The idea that drilling into the ANWR would help make us less dependent on the rest of the world’s oil is laughable.

As for the revenue angle of the proposed drilling, the June 23 CRS report, Possible Federal Revenue from Oil Development of ANWR and Nearby Areas, received zero coverage from the media, as far as I can tell.

It shies away from commenting on the overall policy dispute over whether to drill deeper into Alaska. Instead, it focuses on the scheme’s impact on revenues. It explains, in dense but ultimately understandable language, just what would happen if the government were to take this new plunge into Alaska:

If producers were able to recover 10.3 billion barrels of oil over the life of the [refuge] area — there is an estimated 50-50 chance that the ANWR coastal plain contains at least this amount of oil — and if oil prices average $90/barrel over the production lifetime of the area, then the federal government is projected to collect nearly $138 billion in revenues over the production period, estimated to be at least 30 years once production commences. This would consist of nearly $95 billion in federal corporate income taxes, and nearly $43 billion in federal royalties.

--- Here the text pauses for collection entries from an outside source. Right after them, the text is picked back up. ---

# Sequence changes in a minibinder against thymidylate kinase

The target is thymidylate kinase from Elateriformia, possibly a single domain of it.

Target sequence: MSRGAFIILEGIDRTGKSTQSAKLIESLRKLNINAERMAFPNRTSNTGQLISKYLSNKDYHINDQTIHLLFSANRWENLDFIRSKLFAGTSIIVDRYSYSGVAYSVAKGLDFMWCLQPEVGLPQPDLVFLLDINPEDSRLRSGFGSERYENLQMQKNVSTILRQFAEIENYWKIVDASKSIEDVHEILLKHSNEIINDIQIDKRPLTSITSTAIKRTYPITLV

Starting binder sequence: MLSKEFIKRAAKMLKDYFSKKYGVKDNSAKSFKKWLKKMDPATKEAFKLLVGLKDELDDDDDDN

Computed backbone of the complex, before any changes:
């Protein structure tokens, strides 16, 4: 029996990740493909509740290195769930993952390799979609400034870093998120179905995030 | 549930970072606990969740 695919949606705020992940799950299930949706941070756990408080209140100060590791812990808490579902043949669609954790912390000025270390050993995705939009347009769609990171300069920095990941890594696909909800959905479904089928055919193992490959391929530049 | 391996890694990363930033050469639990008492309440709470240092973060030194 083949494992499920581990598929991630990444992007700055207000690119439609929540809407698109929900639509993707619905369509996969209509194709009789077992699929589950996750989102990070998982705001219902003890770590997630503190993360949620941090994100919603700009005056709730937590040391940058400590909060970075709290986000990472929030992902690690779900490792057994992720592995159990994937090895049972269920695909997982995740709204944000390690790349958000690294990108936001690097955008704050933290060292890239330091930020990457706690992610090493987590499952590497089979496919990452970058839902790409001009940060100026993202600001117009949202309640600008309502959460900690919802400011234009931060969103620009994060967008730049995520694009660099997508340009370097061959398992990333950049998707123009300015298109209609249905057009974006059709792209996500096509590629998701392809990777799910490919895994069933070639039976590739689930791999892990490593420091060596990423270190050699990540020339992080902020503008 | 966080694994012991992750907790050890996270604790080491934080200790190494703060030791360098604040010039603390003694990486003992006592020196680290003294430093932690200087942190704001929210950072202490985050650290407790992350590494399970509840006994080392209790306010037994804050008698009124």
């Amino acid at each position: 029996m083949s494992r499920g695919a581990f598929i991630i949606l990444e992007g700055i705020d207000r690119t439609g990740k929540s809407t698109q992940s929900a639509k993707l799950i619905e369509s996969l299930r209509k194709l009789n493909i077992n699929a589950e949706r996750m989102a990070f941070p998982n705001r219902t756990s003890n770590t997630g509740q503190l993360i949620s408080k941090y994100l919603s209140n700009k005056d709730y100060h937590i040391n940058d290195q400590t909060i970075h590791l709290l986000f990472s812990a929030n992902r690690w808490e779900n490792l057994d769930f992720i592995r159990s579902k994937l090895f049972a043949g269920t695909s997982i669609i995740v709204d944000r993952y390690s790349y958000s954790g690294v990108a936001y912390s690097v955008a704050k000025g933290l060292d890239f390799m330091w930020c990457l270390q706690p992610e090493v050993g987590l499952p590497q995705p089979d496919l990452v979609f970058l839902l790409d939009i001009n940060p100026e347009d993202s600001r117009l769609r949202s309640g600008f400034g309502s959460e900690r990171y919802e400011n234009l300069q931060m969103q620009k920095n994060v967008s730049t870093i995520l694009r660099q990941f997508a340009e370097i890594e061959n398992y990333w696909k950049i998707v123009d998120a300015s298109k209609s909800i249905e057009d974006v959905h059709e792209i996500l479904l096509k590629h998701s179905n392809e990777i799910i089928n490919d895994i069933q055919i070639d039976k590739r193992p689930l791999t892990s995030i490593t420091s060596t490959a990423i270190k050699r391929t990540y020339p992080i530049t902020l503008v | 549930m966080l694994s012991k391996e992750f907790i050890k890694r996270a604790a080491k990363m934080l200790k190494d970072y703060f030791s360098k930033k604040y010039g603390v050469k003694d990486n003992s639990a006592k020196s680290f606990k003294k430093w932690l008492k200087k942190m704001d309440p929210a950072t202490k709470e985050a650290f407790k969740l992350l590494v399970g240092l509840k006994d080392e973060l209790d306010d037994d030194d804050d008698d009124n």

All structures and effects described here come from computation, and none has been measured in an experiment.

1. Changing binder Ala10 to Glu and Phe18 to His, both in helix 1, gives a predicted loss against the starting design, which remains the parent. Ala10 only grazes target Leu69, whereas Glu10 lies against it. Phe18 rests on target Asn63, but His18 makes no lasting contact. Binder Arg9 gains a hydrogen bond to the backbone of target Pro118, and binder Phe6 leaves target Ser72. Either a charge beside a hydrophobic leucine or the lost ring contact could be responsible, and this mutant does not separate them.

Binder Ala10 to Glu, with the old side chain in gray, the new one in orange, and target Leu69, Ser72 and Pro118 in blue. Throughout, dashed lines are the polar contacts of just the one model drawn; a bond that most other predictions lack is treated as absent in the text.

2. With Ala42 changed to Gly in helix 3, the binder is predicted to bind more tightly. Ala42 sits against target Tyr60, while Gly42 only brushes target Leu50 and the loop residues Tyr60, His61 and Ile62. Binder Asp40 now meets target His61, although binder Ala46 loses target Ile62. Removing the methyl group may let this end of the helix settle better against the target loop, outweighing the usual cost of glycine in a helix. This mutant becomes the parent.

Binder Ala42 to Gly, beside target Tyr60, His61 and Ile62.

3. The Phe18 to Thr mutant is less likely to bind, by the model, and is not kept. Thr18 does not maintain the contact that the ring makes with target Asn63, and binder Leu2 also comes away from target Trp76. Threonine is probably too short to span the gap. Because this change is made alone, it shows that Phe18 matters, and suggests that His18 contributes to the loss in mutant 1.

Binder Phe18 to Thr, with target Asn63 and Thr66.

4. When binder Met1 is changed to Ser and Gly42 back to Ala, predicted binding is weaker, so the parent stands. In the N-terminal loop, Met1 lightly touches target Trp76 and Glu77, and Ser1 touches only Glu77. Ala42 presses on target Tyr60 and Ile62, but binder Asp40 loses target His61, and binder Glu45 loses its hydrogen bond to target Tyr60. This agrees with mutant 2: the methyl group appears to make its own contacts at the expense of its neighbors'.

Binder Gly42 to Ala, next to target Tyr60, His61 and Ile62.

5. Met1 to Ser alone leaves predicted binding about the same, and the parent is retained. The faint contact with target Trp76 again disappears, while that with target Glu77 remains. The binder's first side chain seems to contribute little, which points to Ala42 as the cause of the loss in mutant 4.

And that’s a big if. Legislation would have to be passed to drastically change the ratio of oil profits split between the Alaska state government and the federal government, the report notes. Also, the oil companies and their government pals would have to be stopped in their attempt to reduce their tax burden.

(Digression: Keep in mind that the CRS is carefully non-partisan because it’s under the thumb of Congress. And there’s an explanation for this report’s receiving no coverage. As a routine matter, the CRS did not release this or many other reports in the public domain to the public, thanks to its Congressional bosses. The only reason it’s freely and easily available is through the dedicated efforts of the non-government Open CRS, a project of the Center for Democracy & Technology, founded by the estimable former ACLU counsel and Electronic Frontier Foundation board member Jerry Berman.)

Now about those corporate tax breaks: Revenue from corporate taxes throughout all industry in the U.S. has fallen to historically low levels, and that’s the real problem.

The Center on Budget and Policy Priorities noted in a May 9 report — Tax Cuts: Myths and Realities, which also got no play from Mr. Gray Lady or other mainstream news outlets — the hard facts. I’ll quote it at length because you’re unlikely to read or hear about this wonky but important stuff elsewhere:

Since 2001, the Administration and Congress have enacted a wide array of tax cuts, including reductions in individual income tax rates, repeal of the estate tax, and reductions in capital gains and dividend taxes. Nearly all of these tax cuts are scheduled to expire by the end of 2010. Making them permanent would cost about $4.4 trillion over the next decade (when the cost of additional interest on the federal debt is included).

Let’s see: That’s $138 billion over the next 30 years from the Alaska-drilling scheme versus $4.4 trillion over the next 10 years.

More from the CBPP’s Tax Cuts: Myths and Realities:

Because important decisions about these tax policies must be made in the next few years, it is essential to understand their effects on deficits, the economy, and the distribution of income. Supporters of the tax cuts have sometimes sought to bolster their case by understating the tax cuts’ costs, overstating their economic effects, or minimizing their regressivity. Here, we address some of the myths heard most frequently in recent tax-cut debates.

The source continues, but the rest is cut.